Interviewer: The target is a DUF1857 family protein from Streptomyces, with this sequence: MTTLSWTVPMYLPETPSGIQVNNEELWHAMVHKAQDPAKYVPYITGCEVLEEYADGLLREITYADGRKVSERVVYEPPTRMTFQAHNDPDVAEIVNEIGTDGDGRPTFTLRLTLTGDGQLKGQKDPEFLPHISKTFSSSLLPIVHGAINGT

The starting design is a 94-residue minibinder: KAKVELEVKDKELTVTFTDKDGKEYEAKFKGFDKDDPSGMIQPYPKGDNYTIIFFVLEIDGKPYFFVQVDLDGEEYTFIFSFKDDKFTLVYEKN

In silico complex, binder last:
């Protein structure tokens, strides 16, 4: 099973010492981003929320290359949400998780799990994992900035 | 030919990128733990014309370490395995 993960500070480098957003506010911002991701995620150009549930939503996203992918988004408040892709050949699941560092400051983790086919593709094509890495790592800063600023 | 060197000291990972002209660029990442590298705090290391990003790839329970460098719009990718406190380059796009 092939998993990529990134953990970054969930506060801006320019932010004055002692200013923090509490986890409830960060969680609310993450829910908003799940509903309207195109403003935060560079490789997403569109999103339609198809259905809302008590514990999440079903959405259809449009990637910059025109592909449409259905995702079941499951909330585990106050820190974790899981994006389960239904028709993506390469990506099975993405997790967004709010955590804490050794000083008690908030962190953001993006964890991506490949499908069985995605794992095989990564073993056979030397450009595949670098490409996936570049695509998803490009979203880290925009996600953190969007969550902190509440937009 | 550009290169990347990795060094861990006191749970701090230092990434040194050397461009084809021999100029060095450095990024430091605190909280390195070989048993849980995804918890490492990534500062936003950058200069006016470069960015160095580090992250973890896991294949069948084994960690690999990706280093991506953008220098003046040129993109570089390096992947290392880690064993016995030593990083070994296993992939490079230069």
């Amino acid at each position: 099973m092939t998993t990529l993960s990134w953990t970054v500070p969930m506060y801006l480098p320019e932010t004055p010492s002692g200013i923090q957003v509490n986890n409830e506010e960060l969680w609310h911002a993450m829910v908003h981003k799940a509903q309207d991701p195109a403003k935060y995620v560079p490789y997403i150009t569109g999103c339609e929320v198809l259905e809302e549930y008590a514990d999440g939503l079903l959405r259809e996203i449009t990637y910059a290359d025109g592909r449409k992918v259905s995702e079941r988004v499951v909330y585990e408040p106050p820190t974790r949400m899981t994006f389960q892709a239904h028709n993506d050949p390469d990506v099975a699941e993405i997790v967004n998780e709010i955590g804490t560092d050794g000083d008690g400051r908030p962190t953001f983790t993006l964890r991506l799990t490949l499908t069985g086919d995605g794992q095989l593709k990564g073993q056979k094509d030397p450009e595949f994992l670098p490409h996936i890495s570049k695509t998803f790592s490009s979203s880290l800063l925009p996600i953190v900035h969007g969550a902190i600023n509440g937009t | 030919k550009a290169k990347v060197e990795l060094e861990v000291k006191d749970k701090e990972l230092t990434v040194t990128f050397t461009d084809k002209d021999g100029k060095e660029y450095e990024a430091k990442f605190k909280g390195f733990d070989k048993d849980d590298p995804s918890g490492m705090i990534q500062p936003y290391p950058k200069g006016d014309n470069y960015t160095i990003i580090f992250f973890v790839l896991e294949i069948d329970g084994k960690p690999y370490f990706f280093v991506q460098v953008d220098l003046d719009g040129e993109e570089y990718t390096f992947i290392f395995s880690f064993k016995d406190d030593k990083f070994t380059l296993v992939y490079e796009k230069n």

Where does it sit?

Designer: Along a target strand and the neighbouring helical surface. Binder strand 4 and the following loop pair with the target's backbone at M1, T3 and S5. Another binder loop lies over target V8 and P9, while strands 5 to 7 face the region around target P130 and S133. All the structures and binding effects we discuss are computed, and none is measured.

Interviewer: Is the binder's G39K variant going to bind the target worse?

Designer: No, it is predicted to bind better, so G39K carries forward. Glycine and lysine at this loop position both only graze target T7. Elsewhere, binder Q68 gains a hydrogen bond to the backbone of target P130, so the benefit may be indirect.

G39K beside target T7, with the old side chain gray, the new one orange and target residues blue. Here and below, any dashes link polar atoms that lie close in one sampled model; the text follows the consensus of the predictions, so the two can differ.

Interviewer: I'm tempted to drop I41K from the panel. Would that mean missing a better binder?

--

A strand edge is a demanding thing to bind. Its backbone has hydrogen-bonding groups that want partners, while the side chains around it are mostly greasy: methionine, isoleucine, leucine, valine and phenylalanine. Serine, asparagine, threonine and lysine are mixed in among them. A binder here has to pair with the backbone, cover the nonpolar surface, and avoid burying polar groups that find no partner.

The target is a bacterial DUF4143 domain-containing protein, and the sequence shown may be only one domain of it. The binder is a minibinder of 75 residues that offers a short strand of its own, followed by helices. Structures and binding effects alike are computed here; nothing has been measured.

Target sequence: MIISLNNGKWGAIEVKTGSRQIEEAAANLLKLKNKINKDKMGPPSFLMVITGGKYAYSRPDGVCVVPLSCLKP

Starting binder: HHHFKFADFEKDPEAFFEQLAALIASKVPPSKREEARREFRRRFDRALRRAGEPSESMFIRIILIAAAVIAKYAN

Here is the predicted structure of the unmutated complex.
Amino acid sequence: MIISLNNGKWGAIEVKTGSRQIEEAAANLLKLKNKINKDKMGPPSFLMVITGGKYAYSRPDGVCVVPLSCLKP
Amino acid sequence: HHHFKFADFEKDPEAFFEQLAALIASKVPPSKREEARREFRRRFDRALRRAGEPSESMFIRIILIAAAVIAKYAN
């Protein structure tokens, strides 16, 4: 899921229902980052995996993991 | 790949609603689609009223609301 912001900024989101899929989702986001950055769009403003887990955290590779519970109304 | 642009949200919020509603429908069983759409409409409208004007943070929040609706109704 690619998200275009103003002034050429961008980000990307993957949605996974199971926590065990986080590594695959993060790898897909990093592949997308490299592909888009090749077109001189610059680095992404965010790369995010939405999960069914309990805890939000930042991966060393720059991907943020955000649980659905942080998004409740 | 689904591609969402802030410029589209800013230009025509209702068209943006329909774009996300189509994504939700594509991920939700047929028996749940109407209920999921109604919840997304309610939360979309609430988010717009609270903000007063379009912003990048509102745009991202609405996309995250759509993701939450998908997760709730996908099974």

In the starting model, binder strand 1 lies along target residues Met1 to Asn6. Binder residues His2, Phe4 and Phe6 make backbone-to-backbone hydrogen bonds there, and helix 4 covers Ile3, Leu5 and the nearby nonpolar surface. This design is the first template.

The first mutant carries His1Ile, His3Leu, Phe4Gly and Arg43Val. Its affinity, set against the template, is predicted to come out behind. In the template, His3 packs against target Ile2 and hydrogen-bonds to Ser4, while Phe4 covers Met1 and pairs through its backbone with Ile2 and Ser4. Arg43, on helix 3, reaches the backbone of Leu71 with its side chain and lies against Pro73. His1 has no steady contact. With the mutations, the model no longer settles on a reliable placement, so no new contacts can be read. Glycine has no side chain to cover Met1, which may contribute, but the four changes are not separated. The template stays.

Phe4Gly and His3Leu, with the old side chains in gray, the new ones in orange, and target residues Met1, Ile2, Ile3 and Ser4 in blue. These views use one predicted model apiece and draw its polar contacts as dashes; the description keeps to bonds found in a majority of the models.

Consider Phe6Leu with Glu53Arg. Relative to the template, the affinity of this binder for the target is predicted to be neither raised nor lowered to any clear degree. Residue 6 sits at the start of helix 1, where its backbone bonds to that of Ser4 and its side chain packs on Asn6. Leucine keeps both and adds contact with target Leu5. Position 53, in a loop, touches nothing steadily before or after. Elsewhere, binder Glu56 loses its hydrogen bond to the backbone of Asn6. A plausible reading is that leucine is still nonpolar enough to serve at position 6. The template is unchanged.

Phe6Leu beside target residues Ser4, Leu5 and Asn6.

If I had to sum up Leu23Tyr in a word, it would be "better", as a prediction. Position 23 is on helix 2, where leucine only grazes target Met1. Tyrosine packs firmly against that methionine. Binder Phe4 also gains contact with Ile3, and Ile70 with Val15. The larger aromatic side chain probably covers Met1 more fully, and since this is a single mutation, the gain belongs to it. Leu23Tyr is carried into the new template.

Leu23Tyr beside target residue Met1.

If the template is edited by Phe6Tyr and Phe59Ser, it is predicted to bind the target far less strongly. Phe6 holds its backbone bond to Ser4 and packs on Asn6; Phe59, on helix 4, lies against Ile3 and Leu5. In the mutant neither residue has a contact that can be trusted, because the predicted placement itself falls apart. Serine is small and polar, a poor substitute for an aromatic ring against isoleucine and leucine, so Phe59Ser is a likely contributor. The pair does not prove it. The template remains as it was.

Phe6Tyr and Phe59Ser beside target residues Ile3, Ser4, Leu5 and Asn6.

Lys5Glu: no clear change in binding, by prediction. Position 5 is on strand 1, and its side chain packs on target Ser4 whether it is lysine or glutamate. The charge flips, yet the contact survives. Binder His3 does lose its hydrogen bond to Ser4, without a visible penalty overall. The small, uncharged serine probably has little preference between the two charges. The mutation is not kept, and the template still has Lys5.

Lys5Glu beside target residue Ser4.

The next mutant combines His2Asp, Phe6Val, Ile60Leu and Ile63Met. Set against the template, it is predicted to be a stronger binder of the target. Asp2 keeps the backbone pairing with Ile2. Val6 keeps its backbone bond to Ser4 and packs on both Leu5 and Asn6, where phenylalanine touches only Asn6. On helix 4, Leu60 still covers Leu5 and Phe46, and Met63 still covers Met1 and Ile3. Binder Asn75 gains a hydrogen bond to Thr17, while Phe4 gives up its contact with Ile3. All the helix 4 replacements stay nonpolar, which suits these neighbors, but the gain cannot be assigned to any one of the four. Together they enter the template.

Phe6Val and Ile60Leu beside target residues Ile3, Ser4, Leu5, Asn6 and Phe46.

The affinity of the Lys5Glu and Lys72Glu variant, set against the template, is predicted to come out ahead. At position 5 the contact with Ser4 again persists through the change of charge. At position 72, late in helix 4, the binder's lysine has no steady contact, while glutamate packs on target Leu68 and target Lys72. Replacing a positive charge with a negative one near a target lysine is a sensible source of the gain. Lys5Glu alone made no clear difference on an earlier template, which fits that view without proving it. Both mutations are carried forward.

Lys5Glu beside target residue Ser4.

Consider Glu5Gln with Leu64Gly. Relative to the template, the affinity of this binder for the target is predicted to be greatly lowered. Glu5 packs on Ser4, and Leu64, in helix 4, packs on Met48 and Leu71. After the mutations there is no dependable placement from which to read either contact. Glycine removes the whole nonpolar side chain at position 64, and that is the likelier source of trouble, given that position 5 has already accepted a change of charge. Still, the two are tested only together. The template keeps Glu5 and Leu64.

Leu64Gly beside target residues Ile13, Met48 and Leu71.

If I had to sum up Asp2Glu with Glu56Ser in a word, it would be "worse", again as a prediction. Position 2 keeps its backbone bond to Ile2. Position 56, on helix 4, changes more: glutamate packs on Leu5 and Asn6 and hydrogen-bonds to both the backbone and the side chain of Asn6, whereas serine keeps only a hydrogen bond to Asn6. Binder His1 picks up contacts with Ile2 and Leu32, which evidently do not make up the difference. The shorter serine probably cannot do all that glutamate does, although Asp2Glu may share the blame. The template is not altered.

...

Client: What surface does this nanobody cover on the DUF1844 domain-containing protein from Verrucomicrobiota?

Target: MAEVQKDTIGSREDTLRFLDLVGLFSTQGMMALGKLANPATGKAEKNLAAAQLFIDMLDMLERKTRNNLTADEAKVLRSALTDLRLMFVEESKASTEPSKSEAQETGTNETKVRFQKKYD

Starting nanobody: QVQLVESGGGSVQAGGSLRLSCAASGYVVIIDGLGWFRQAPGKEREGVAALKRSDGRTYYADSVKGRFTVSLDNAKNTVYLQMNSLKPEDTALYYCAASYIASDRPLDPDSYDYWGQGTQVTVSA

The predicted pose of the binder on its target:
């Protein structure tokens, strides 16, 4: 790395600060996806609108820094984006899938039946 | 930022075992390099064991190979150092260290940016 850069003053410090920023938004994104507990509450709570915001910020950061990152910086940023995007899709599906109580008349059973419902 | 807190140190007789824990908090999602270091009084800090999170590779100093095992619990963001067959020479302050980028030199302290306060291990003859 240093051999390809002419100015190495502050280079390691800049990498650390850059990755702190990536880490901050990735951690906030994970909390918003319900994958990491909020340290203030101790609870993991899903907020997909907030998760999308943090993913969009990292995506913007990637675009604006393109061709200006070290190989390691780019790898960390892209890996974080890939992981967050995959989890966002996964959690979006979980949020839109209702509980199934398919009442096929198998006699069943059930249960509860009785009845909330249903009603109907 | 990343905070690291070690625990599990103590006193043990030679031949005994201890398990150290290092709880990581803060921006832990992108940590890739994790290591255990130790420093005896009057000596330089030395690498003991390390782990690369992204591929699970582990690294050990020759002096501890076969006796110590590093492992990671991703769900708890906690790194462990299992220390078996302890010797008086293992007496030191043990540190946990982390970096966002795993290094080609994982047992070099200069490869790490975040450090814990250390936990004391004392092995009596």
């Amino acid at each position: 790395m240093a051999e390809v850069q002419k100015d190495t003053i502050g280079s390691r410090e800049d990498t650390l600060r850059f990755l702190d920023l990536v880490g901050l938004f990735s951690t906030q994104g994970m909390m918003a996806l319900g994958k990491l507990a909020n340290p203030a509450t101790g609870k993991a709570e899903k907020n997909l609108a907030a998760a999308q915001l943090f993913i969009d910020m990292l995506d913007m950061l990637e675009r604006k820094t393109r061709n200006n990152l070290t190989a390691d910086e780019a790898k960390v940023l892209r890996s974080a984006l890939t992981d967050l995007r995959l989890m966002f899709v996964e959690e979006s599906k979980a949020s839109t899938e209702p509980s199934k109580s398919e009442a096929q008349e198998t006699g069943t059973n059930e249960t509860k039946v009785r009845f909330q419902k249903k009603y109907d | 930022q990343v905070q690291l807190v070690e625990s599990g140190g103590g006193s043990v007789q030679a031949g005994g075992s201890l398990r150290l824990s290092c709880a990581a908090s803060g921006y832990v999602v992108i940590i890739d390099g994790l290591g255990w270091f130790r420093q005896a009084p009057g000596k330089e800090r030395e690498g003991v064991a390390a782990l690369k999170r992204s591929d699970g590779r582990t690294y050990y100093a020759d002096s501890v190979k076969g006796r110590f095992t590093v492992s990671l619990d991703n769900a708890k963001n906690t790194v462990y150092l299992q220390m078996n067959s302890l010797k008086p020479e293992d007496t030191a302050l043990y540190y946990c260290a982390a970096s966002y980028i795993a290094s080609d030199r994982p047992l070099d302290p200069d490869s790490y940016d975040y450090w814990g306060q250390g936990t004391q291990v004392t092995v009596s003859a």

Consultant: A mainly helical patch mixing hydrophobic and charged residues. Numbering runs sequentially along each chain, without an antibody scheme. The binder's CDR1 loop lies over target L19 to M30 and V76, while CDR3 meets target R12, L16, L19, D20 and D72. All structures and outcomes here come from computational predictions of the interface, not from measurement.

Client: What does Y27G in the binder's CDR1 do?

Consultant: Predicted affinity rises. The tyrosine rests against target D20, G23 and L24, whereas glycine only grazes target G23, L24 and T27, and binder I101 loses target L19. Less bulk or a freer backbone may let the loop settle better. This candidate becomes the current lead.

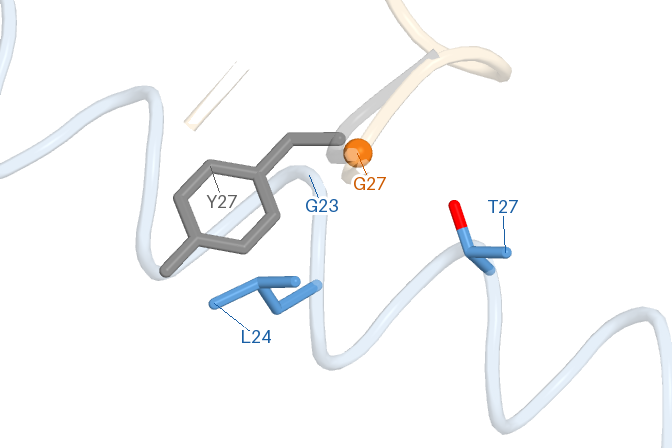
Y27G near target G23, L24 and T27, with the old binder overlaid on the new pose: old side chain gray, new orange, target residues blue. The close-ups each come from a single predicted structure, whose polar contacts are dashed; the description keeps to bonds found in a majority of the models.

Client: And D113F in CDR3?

- **Work to complete**
Your task is to list each line of the records with the word "complex".

- **Response below**
In silico complex, binder last:
Here is the predicted structure of the unmutated complex.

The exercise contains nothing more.